Soil and gut share more than an analogy. Both harbor billions of microbial cells per gram — the colon can contain 100 billion organisms per gram of its contents; a gram of healthy topsoil contains up to 10 billion. Soil diversity is substantially greater than gut diversity, but both systems share the same vulnerability: simplification through industrial inputs. Industrial agriculture simplified soil microbiomes the same way that chronic antibiotic use simplifies gut microbiomes. Both lead to fragility. Both require increasing inputs to maintain the outputs that the living system once provided freely.
The permaculture response to industrial agriculture did not reject farming. It rejected the assumption that soil is a substrate. Permaculture works with the living system — builds microbial diversity, reduces chemical inputs that disrupt it, restores the relationships between plant roots and soil organisms that allow nutrients to cycle without external addition. The result is a farm that becomes more productive over time, not less.
Functional medicine, the emerging counter-movement within clinical practice, applies the same logic. Rather than targeting symptoms with specific interventions, it asks what systemic conditions are producing the symptom and works to restore those conditions. Dietary change to support microbial diversity. Reduction of inputs that disrupt the ecosystem. Attention to sleep, stress, and environmental factors that the machine model treated as peripheral. The methodology is not pharmaceutical but ecological: support self-regulation rather than override it.
This convergence was not coordinated. The permaculture movement developed in Australia in the late 1970s, working from observations of natural farming and traditional land management. The microbiome research emerged from molecular biology in the 1990s and accelerated through the 2000s. Functional medicine practitioners arrived at their approach through clinical observation of what standard-of-care protocols could not resolve. None of these communities were reading each other's work when they arrived at the same conclusion.
When unconnected thinkers in different fields reach the same insight by different paths, that convergence is evidence. Not of fashion or cultural mood, but of something real about how biological systems work.

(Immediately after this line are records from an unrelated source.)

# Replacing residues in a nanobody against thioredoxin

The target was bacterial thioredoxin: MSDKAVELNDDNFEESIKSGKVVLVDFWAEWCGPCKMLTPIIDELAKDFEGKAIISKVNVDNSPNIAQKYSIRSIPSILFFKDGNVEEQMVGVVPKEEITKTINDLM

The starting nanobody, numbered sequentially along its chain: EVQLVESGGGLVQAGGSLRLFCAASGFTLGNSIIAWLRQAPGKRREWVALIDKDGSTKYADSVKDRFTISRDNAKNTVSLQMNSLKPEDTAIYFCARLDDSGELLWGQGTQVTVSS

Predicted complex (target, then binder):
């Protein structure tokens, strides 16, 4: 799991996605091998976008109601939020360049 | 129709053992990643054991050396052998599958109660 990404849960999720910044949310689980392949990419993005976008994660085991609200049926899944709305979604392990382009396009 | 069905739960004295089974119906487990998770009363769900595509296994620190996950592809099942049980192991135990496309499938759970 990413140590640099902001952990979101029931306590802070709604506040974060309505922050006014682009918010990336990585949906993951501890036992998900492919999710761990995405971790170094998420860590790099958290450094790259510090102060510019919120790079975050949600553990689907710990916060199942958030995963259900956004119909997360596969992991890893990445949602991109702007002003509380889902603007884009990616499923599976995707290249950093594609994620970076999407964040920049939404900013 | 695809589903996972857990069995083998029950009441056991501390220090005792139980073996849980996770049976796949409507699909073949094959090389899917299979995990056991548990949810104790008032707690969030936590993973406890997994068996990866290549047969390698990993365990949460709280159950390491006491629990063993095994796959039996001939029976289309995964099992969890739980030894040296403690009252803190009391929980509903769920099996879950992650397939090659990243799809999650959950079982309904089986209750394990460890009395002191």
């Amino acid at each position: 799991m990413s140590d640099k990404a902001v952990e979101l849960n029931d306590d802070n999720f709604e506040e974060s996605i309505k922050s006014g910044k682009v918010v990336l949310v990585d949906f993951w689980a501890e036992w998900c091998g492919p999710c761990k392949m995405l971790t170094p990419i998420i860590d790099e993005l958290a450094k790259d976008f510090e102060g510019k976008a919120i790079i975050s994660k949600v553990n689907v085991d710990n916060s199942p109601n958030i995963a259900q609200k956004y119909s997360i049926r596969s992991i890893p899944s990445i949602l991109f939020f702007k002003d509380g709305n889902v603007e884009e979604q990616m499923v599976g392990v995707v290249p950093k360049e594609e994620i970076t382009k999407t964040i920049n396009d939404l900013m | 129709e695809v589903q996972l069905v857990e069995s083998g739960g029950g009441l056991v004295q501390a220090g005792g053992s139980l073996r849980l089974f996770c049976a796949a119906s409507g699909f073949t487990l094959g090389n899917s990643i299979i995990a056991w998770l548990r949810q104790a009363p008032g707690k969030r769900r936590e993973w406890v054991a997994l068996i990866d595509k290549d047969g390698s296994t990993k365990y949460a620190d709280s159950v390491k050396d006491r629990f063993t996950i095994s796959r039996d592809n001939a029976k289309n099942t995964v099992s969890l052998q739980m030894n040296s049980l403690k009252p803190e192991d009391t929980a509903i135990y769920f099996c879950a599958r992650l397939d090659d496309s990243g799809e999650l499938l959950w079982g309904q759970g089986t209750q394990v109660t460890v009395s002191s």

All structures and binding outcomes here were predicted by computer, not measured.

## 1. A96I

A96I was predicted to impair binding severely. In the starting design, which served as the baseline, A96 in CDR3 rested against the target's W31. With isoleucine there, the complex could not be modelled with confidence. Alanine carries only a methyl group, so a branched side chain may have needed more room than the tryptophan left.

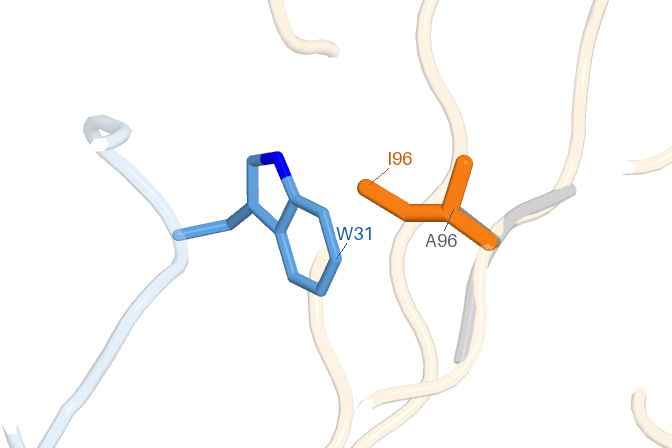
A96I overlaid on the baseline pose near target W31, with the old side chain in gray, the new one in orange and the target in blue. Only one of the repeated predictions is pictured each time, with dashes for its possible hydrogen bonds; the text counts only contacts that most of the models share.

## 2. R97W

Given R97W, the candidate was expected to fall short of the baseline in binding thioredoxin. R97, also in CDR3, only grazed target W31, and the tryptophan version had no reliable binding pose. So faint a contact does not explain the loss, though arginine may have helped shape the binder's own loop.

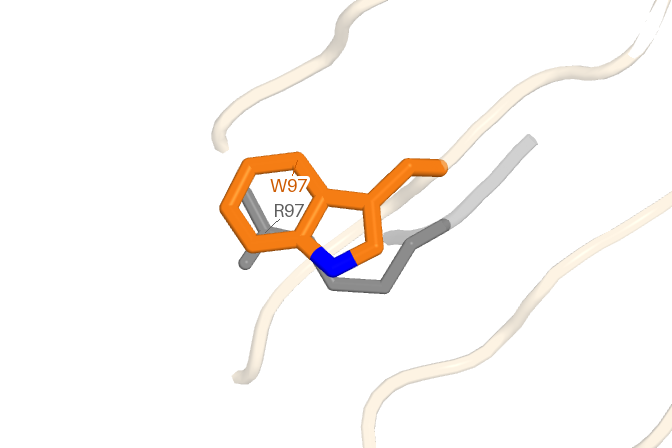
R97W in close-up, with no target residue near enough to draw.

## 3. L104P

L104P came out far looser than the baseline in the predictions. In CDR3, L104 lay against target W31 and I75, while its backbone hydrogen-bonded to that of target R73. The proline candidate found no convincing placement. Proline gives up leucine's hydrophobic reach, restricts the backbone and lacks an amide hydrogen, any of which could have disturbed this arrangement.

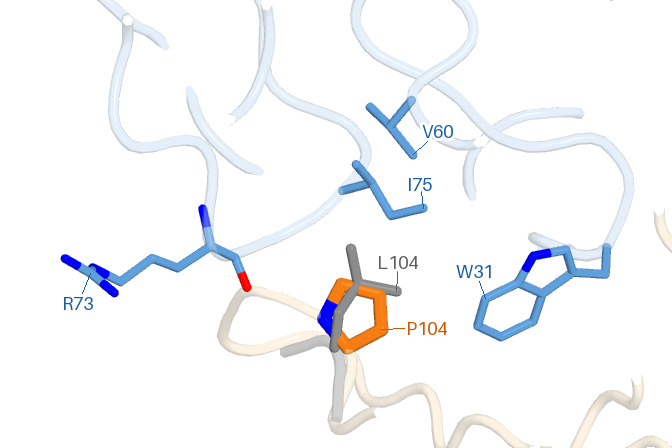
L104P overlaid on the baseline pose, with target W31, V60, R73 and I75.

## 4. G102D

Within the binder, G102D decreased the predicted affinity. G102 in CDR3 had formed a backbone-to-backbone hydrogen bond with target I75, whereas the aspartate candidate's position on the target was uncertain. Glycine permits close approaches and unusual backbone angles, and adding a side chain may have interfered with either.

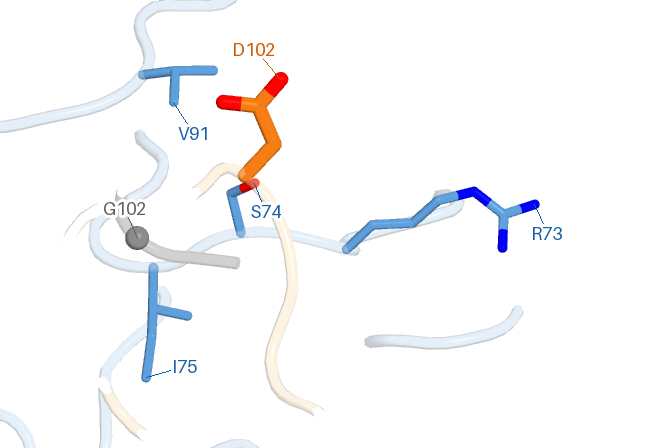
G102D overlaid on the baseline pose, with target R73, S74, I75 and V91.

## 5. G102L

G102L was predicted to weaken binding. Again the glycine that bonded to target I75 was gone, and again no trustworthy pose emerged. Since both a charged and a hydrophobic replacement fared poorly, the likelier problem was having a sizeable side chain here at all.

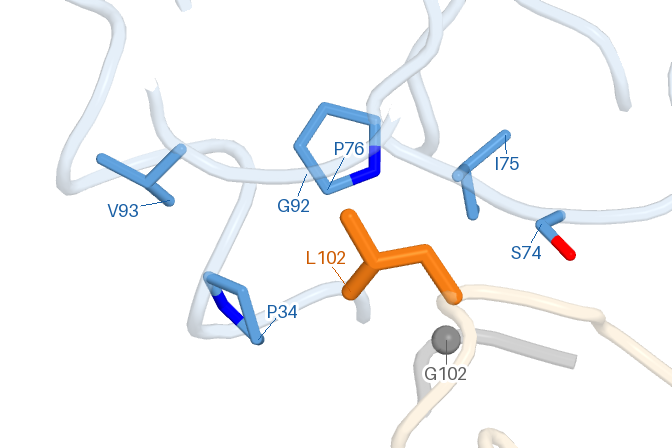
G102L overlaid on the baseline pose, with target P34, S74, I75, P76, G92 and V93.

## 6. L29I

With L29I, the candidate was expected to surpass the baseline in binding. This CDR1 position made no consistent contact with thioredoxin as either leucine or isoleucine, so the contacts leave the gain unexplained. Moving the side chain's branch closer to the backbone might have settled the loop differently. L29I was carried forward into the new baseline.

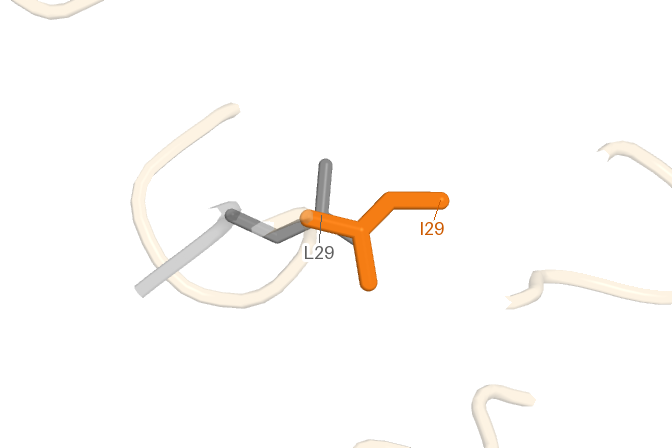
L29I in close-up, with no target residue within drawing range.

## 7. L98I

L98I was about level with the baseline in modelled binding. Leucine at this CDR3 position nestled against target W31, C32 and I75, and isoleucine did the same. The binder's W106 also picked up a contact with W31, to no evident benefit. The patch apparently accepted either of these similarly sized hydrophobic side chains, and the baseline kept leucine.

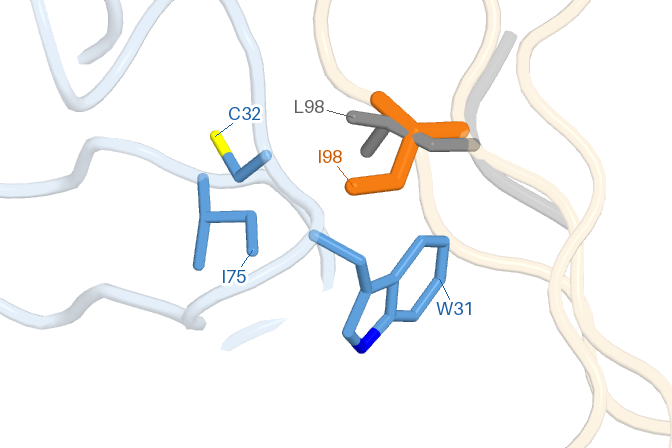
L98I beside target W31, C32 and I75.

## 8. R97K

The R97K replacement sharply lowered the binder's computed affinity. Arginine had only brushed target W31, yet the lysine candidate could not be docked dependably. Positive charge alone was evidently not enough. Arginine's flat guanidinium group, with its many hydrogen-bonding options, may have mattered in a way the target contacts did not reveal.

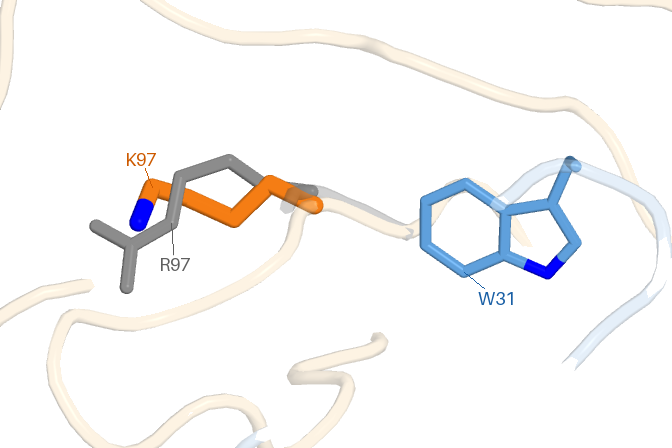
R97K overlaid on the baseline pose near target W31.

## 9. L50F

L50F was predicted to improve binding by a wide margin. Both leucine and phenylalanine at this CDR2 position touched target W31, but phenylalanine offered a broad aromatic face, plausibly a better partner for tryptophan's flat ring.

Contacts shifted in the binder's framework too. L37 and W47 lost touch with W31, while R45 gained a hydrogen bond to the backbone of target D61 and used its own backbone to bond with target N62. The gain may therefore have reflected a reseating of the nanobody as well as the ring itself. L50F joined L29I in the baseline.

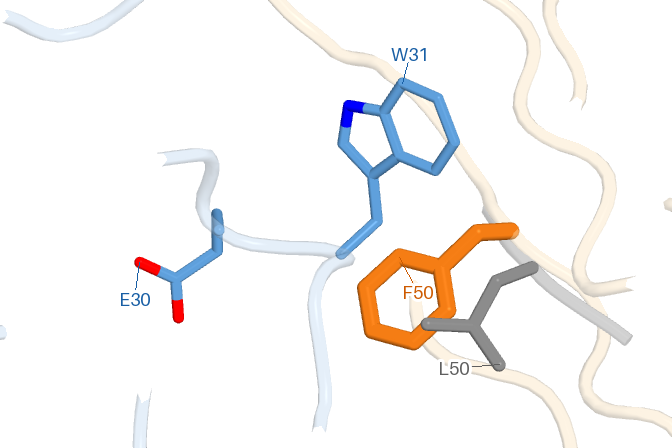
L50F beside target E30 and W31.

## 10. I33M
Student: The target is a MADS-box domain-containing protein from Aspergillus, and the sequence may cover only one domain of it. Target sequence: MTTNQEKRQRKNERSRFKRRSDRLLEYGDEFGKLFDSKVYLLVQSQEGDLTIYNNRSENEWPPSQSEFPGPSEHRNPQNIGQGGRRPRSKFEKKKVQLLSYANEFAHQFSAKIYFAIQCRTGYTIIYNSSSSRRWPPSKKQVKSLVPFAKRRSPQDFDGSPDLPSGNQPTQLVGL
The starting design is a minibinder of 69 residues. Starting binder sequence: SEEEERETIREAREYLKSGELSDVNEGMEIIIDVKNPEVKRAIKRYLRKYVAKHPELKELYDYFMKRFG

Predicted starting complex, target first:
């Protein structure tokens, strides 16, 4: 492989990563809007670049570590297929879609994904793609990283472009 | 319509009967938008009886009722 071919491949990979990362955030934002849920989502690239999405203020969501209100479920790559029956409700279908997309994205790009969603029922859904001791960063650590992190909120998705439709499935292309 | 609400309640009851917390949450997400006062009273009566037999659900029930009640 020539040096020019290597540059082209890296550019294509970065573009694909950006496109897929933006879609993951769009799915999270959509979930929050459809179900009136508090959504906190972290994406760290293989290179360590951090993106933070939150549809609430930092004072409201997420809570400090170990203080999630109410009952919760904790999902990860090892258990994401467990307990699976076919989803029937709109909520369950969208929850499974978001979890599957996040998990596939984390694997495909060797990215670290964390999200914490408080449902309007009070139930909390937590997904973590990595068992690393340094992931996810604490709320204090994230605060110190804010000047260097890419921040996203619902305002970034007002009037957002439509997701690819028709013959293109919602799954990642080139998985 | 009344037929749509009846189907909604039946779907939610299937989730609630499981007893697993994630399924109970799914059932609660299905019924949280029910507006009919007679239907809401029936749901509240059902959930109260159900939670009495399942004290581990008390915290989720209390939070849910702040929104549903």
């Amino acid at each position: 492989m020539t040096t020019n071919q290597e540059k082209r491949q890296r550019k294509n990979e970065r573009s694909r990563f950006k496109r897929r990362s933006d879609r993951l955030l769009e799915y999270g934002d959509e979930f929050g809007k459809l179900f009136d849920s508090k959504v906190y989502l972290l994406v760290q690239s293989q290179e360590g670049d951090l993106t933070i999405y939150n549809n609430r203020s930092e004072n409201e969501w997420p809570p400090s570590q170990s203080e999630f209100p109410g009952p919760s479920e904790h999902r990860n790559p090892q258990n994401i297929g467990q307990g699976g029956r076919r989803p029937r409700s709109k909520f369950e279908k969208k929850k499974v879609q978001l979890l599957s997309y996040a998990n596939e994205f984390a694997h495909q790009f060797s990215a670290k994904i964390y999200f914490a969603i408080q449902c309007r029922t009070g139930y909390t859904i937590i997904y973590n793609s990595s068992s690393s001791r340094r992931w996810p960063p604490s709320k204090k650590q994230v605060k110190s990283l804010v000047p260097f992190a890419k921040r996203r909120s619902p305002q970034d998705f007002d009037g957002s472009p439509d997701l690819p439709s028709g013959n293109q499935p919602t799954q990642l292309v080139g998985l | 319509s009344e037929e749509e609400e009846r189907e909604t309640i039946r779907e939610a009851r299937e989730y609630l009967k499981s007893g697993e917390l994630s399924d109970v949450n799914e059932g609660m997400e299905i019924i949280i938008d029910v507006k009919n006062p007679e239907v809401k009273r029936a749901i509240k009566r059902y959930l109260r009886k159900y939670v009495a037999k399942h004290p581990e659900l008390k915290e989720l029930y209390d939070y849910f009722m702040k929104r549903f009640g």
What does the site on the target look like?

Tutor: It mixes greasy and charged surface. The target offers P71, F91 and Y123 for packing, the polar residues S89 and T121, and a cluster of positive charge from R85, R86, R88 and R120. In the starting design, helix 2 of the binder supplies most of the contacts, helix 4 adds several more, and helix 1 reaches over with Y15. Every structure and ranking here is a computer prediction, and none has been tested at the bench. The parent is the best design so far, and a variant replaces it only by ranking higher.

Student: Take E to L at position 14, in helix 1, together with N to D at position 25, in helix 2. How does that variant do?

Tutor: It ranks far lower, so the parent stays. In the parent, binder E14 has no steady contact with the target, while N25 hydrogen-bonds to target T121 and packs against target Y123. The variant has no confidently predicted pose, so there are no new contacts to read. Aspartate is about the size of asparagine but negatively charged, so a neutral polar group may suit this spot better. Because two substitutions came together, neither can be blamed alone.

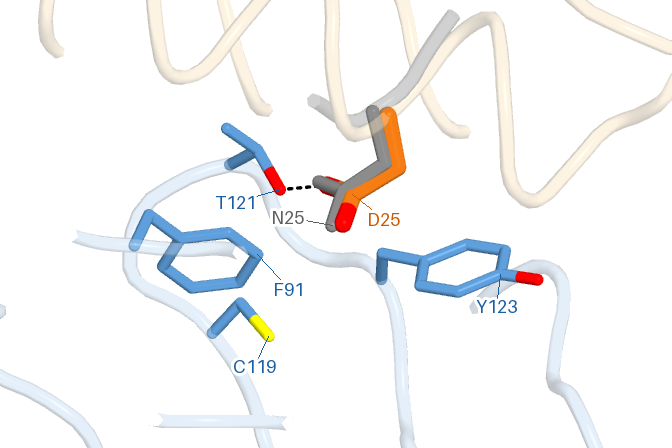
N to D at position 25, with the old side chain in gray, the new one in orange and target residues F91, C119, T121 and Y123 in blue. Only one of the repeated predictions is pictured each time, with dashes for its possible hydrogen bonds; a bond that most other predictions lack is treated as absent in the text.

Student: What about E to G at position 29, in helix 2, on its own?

The machine model will not disappear. It remains the right tool for the conditions it was designed to address: acute bacterial infection, structural injury, surgical correction of specific failures. The appendix that bursts needs a surgeon, not a probiotic. But chronic disease — the metabolic disorders, autoimmune conditions, neurological complaints, and mood disruptions that now dominate the clinical picture in wealthy countries — does not resolve with the tools built for acute mechanical failure.
A generation of researchers is now documenting what the microbiome is doing: training the immune system to distinguish self from other, regulating neurotransmitter production, influencing metabolic function, calibrating inflammatory response. Each discovery adds weight to what the ecological framing already suggested — that health is a property of a functioning system, not the absence of specific pathogens.
Permaculture took two decades to move from fringe practice to agricultural mainstream. The microbiome has moved faster because the molecular evidence arrived in force and because the chronic disease burden was undeniable. What is beginning to emerge — slowly, against institutional resistance — is a medicine that treats the body the way a good farmer treats the land.
The insight was always the same. The domains took different paths to reach it.